_AIM OF THE EXERCISE_:
Return exactly these lines and no others: the one containing "N30M+F35E is predicted" and all that follow it to the end of the listing below.

(RECORDS)

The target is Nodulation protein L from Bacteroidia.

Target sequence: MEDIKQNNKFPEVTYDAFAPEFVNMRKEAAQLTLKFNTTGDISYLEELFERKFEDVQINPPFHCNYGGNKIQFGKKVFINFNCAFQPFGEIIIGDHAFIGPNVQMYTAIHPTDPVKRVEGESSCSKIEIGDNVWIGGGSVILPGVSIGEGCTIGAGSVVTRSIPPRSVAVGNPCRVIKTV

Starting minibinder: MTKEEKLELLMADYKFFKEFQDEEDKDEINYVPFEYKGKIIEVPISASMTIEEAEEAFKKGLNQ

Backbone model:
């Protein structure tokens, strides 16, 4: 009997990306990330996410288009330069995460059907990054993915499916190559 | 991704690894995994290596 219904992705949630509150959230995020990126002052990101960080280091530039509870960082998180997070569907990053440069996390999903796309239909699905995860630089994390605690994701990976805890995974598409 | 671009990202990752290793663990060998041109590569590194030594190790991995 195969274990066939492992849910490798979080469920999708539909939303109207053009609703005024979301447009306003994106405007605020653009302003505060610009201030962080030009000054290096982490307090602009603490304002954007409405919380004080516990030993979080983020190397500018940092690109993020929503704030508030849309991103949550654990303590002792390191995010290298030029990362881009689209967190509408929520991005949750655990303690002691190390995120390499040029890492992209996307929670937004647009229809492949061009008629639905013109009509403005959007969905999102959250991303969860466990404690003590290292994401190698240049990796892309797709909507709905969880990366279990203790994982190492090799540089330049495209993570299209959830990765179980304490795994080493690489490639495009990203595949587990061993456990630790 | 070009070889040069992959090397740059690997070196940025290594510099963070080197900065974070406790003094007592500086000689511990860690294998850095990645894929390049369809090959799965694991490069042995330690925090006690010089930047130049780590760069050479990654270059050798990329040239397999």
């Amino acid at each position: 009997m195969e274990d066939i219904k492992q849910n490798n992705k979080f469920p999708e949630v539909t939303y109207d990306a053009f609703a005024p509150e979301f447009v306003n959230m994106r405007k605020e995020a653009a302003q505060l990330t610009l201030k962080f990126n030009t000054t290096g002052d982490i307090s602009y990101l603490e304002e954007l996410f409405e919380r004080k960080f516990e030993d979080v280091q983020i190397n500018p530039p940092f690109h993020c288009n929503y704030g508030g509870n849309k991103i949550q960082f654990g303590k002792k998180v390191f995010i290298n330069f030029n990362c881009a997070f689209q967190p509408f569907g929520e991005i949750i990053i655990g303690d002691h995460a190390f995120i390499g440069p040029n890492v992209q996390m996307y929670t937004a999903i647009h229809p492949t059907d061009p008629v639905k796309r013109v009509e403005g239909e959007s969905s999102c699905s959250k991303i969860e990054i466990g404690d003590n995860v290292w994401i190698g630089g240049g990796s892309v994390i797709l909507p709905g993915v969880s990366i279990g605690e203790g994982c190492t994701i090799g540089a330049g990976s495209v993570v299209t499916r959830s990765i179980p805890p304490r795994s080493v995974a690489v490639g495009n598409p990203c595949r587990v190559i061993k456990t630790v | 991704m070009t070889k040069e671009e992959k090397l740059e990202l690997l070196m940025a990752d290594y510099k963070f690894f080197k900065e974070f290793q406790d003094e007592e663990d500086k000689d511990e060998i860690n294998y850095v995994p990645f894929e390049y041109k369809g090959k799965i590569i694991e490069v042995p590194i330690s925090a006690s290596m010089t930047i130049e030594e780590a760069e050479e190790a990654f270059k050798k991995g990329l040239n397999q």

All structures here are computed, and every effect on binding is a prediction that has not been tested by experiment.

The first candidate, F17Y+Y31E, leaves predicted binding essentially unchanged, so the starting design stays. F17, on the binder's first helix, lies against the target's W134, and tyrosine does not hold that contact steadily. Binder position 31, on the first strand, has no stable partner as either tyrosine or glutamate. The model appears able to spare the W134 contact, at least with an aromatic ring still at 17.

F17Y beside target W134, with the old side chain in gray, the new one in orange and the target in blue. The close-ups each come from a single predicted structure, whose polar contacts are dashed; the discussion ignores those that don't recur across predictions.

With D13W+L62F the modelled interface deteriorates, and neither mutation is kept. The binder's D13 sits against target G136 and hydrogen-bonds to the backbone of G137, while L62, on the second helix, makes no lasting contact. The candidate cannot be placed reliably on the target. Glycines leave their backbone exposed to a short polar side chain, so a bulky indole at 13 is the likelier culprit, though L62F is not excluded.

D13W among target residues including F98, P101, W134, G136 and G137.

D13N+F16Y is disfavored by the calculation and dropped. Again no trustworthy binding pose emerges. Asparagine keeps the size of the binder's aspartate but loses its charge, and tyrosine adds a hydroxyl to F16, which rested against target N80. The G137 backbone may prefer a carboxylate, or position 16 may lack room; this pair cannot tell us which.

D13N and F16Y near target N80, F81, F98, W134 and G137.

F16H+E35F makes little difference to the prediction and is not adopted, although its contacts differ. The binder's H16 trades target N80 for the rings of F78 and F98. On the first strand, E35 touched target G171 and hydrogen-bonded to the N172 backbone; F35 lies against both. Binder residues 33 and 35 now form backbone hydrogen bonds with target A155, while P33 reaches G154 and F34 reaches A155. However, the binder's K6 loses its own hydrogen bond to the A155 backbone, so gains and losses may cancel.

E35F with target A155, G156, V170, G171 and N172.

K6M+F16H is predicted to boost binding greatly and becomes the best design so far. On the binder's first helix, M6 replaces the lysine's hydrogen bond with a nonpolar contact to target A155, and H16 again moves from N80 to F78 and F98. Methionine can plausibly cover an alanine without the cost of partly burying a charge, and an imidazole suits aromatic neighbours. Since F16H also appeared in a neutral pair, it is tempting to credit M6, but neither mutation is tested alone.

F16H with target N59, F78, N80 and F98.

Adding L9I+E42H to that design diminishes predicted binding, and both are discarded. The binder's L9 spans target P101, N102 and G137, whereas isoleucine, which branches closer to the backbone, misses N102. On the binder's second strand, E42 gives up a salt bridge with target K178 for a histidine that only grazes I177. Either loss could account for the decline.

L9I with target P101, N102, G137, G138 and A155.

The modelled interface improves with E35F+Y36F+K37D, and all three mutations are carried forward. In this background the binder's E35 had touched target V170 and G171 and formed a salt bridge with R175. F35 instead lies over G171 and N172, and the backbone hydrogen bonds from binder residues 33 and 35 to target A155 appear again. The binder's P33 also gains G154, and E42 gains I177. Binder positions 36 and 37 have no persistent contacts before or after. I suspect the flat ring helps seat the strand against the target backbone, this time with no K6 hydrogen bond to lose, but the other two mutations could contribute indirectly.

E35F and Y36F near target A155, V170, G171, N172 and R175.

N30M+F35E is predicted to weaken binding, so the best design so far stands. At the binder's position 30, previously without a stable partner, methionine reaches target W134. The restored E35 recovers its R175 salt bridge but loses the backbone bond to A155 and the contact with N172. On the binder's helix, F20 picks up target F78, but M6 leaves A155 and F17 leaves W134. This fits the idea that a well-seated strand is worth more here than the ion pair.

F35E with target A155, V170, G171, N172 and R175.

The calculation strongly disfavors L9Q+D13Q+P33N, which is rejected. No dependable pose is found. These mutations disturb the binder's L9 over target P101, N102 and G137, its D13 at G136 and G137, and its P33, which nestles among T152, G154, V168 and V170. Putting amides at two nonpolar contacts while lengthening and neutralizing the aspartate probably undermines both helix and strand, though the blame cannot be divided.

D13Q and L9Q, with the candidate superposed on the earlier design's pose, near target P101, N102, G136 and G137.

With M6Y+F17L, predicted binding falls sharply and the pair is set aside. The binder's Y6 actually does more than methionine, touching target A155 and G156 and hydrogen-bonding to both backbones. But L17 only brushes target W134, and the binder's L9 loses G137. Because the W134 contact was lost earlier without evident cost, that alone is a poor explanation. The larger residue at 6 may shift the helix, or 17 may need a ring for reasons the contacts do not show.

(End RECORDS)

_EXERCISE SOLUTION_:
N30M+F35E is predicted to weaken binding, so the best design so far stands. At the binder's position 30, previously without a stable partner, methionine reaches target W134. The restored E35 recovers its R175 salt bridge but loses the backbone bond to A155 and the contact with N172. On the binder's helix, F20 picks up target F78, but M6 leaves A155 and F17 leaves W134. This fits the idea that a well-seated strand is worth more here than the ion pair.

F35E with target A155, V170, G171, N172 and R175.

The calculation strongly disfavors L9Q+D13Q+P33N, which is rejected. No dependable pose is found. These mutations disturb the binder's L9 over target P101, N102 and G137, its D13 at G136 and G137, and its P33, which nestles among T152, G154, V168 and V170. Putting amides at two nonpolar contacts while lengthening and neutralizing the aspartate probably undermines both helix and strand, though the blame cannot be divided.

D13Q and L9Q, with the candidate superposed on the earlier design's pose, near target P101, N102, G136 and G137.

With M6Y+F17L, predicted binding falls sharply and the pair is set aside. The binder's Y6 actually does more than methionine, touching target A155 and G156 and hydrogen-bonding to both backbones. But L17 only brushes target W134, and the binder's L9 loses G137. Because the W134 contact was lost earlier without evident cost, that alone is a poor explanation. The larger residue at 6 may shift the helix, or 17 may need a ring for reasons the contacts do not show.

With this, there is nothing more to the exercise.